War against ISIS ‘unwinnable’ without troops on ground – SAS veteran
Islamic State (IS, formerly ISIS/ISIL) cannot be beaten without conventional troops on the ground, an SAS veteran who has been filming with Kurdish militias claims.

Former SAS soldier ‘Big’ Phil Campion, whose documentary of his time alongside the Kurds in Iraq and Syria airs on Wednesday night, has claimed that without a ground war the fight against ISIS is doomed to fail.

Airstrikes alone are not enough to win a war like this,” Campion told Sky News on Tuesday. “At some stage somebody’s got to get in the weeds and get messy.

While admiring the Kurds’ pluckiness, Campion lamented the lack of equipment available to the various ethnic militias which have proved an important bulwark against jihadists who now control large swathes of Syria.

To say that these people need kit is an understatement,” he said. “The only thing that evens this fight up at all is the fact that these guys are so game and willing to fight because otherwise I wouldn’t be here, this would be ruled by IS already.

Air power only does half the job. The Peshmerga or somebody has actually got to go down there and sort it out,” he added.

The Kurdish militias, which have been celebrated for their dogged opposition to IS, were accused of forced relocations and the razing of villages in a report by Amnesty International on Tuesday.

The Autonomous Authority which is led by Syrian Kurdish political party Partiya Yekîtiya Demokrat (PYD) were accused of retaliating against villages perceived to have been sympathetic to extremist groups.

Senior Amnesty officials suggested the actions may amount to “war crimes.

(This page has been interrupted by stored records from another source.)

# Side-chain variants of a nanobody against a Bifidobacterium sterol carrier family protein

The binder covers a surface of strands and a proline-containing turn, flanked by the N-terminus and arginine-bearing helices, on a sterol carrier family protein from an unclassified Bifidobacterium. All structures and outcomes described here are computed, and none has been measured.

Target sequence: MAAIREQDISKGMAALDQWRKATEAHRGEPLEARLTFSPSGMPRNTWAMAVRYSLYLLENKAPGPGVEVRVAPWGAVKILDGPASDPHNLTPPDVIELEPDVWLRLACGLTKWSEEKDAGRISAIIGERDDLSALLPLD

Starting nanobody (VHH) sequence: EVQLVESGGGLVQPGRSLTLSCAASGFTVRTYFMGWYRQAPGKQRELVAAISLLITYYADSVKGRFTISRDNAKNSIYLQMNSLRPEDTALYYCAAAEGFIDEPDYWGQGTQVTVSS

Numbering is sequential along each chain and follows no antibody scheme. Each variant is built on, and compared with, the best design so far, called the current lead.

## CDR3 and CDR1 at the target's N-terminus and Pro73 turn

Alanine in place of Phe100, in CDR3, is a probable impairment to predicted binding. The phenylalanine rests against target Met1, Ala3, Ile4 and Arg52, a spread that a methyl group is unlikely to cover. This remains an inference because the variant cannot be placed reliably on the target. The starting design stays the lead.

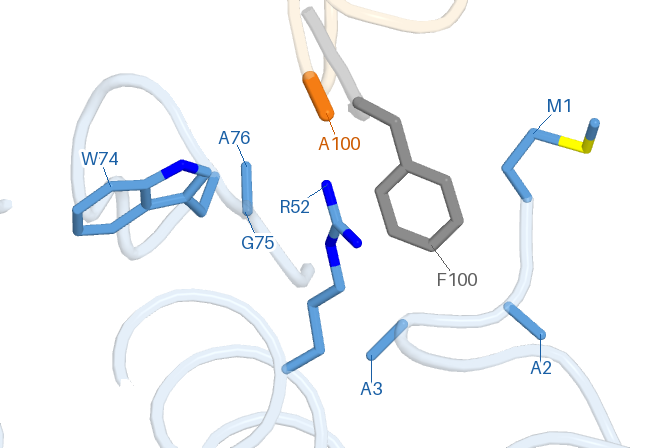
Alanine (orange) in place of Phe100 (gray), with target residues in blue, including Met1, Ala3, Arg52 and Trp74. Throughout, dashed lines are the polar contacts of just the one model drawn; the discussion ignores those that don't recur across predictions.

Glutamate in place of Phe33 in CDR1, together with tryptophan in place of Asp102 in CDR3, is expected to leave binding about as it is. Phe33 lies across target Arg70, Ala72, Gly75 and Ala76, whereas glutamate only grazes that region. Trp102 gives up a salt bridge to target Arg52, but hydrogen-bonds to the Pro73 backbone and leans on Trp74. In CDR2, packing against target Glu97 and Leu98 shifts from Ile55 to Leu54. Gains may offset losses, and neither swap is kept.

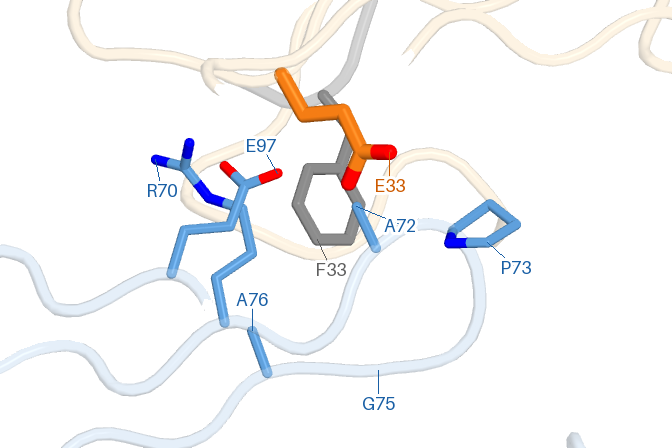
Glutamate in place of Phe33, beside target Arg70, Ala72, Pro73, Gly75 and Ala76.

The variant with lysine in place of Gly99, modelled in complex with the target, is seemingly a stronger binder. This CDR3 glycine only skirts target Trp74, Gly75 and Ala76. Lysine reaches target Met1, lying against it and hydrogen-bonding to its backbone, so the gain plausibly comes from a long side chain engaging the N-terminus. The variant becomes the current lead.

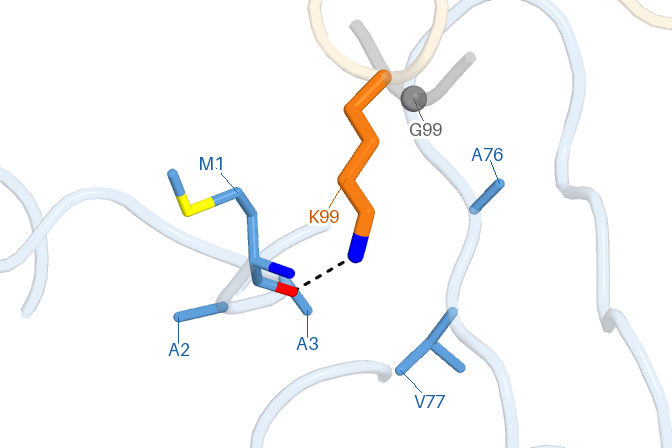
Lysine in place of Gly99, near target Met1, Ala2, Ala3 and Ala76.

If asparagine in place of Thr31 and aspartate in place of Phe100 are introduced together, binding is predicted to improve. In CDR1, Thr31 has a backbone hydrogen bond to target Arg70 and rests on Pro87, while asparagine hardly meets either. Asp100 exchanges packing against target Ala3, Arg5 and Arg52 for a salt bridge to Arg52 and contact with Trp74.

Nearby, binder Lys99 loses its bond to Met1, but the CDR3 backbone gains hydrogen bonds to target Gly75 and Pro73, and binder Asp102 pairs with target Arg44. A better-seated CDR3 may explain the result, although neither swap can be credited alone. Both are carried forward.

By deliberately demolishing civilian homes, in some cases razing and burning entire villages, displacing their inhabitants with no justifiable military grounds, the Autonomous Administration is abusing its authority and brazenly flouting international humanitarian law, in attacks that amount to war crimes,” Lama Fakih, Senior Crisis Advisor at Amnesty International, wrote in a blog on Amnesty’s website.